Source information below:

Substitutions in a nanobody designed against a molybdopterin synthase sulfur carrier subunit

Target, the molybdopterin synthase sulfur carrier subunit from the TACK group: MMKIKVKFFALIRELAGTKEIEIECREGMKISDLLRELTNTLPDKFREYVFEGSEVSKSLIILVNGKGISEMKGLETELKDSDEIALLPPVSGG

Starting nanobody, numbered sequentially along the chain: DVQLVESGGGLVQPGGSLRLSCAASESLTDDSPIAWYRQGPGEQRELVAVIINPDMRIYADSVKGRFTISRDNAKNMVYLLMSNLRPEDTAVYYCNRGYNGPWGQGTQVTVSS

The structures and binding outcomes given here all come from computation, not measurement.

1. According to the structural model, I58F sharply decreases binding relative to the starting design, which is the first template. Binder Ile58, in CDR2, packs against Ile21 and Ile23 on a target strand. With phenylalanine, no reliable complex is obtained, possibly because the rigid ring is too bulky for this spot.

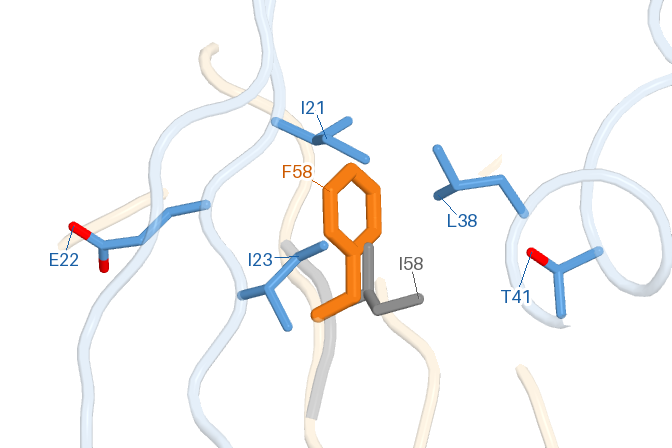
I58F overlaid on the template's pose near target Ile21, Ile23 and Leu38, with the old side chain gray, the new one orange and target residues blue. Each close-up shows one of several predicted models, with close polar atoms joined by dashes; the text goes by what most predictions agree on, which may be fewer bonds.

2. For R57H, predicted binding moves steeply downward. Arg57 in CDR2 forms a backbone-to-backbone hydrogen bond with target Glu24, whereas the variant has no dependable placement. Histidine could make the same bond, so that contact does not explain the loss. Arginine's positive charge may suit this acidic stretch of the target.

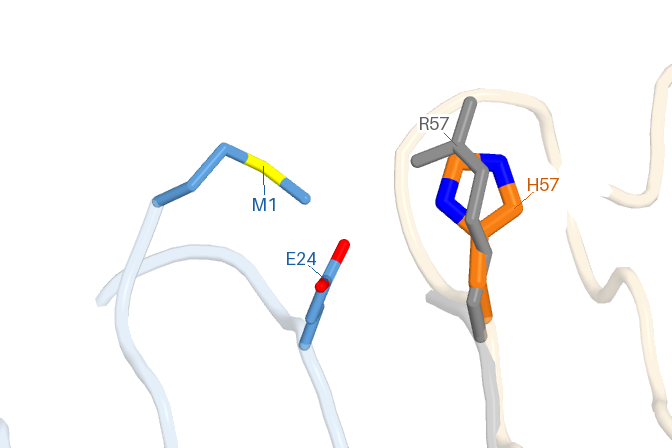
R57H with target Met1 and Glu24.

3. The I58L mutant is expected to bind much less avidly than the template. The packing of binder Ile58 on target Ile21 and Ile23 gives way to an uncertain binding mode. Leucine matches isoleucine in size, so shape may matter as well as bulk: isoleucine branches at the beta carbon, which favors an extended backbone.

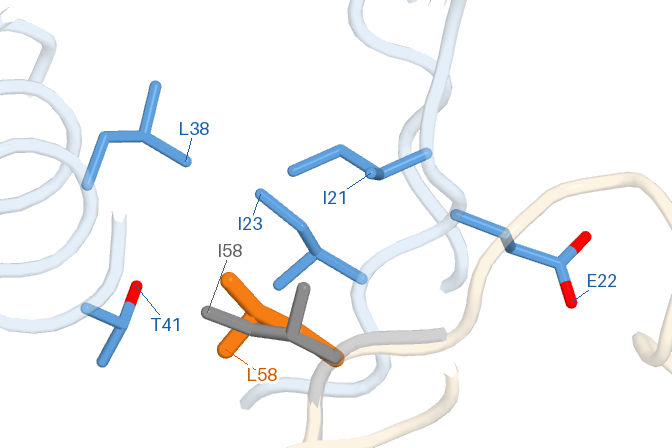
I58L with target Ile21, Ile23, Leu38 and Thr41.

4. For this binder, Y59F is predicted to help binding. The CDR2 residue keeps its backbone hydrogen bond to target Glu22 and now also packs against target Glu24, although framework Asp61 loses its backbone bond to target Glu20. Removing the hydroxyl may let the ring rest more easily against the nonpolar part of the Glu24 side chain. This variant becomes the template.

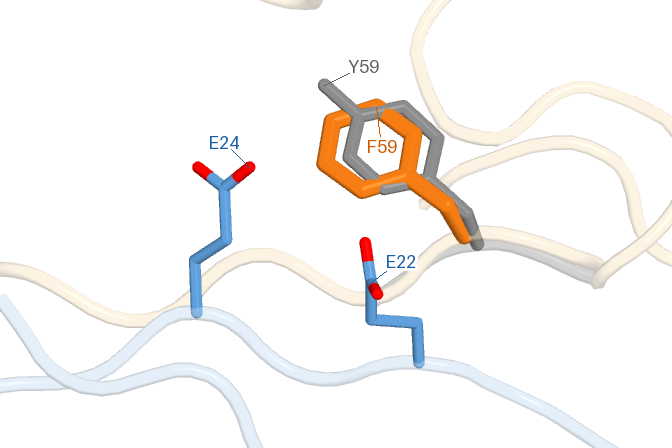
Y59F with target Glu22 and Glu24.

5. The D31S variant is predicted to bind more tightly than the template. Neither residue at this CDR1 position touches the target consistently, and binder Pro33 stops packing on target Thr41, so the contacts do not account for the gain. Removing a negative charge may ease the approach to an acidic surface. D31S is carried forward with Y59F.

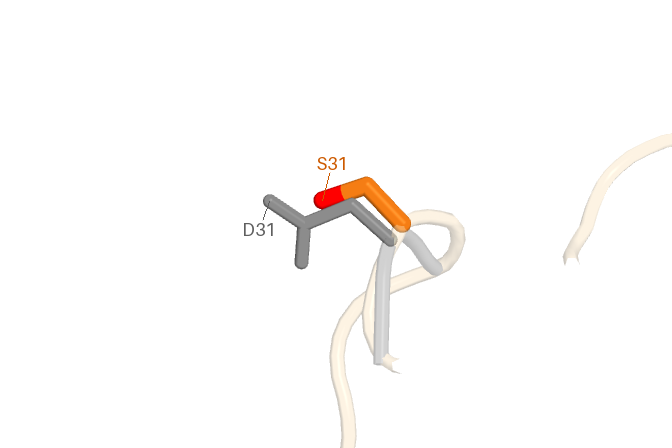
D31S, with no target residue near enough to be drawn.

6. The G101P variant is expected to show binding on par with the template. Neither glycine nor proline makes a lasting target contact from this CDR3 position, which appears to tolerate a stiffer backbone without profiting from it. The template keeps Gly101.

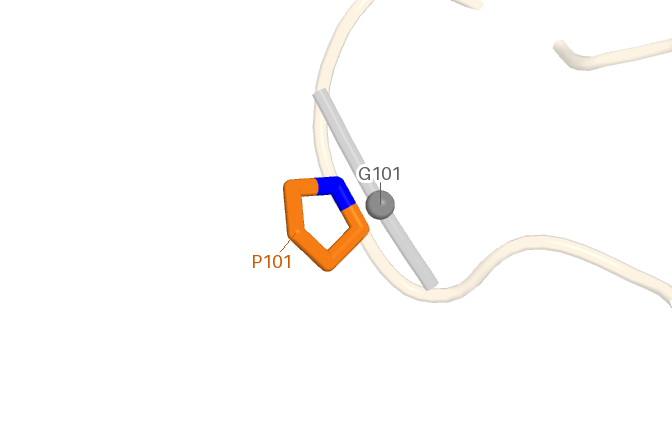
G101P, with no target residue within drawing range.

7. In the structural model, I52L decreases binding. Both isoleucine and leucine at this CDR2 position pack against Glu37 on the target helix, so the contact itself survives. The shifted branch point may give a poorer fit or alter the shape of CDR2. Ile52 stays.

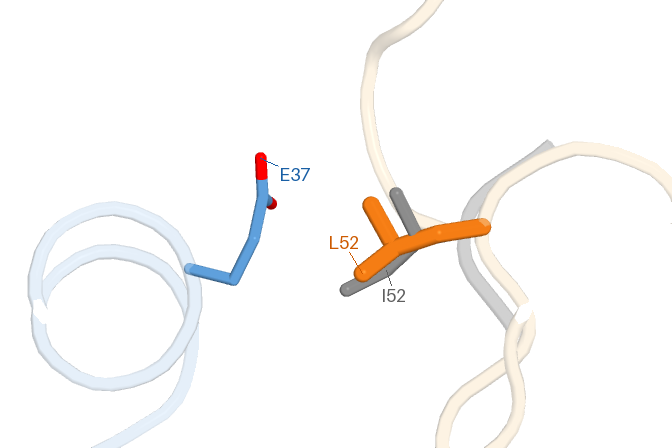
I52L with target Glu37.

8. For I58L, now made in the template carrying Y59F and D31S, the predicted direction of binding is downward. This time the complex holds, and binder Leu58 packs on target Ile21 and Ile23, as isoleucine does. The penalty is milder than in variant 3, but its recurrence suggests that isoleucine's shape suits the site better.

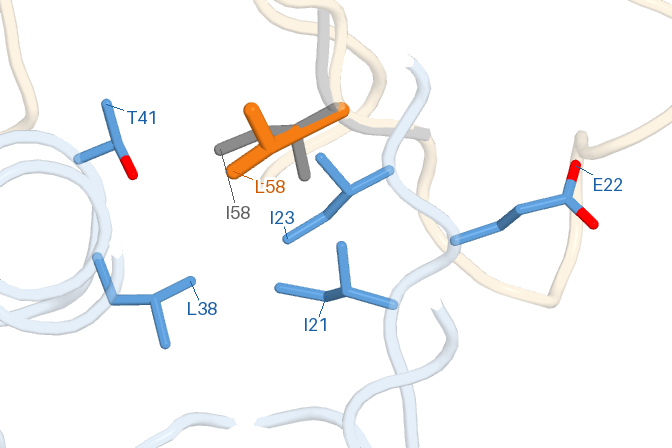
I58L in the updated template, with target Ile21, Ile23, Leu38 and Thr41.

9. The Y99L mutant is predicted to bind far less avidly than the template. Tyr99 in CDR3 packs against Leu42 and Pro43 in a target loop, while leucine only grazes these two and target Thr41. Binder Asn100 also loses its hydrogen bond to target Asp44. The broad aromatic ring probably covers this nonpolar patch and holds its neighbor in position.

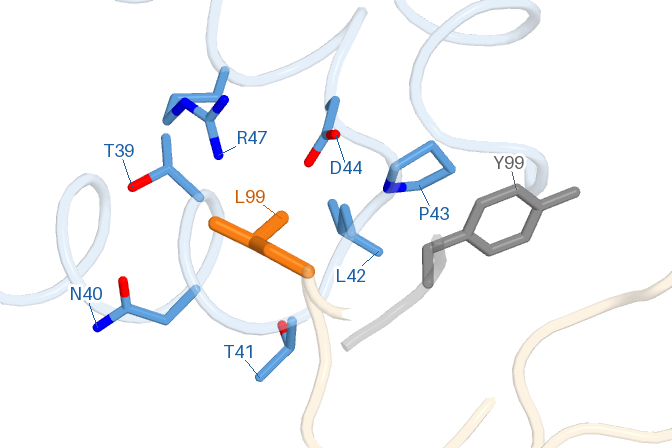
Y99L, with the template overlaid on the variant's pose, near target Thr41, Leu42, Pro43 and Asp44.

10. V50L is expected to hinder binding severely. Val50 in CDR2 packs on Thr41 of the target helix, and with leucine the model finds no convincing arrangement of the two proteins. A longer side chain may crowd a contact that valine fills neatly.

End of Source information.

* Work instructions: Once the line with "3. The I58L" is found above, print it and every line after it through the line with "D31S, with no", exactly. Pictures stay out.

* Final answer:
3. The I58L mutant is expected to bind much less avidly than the template. The packing of binder Ile58 on target Ile21 and Ile23 gives way to an uncertain binding mode. Leucine matches isoleucine in size, so shape may matter as well as bulk: isoleucine branches at the beta carbon, which favors an extended backbone.

I58L with target Ile21, Ile23, Leu38 and Thr41.

4. For this binder, Y59F is predicted to help binding. The CDR2 residue keeps its backbone hydrogen bond to target Glu22 and now also packs against target Glu24, although framework Asp61 loses its backbone bond to target Glu20. Removing the hydroxyl may let the ring rest more easily against the nonpolar part of the Glu24 side chain. This variant becomes the template.

Y59F with target Glu22 and Glu24.

5. The D31S variant is predicted to bind more tightly than the template. Neither residue at this CDR1 position touches the target consistently, and binder Pro33 stops packing on target Thr41, so the contacts do not account for the gain. Removing a negative charge may ease the approach to an acidic surface. D31S is carried forward with Y59F.

D31S, with no target residue near enough to be drawn.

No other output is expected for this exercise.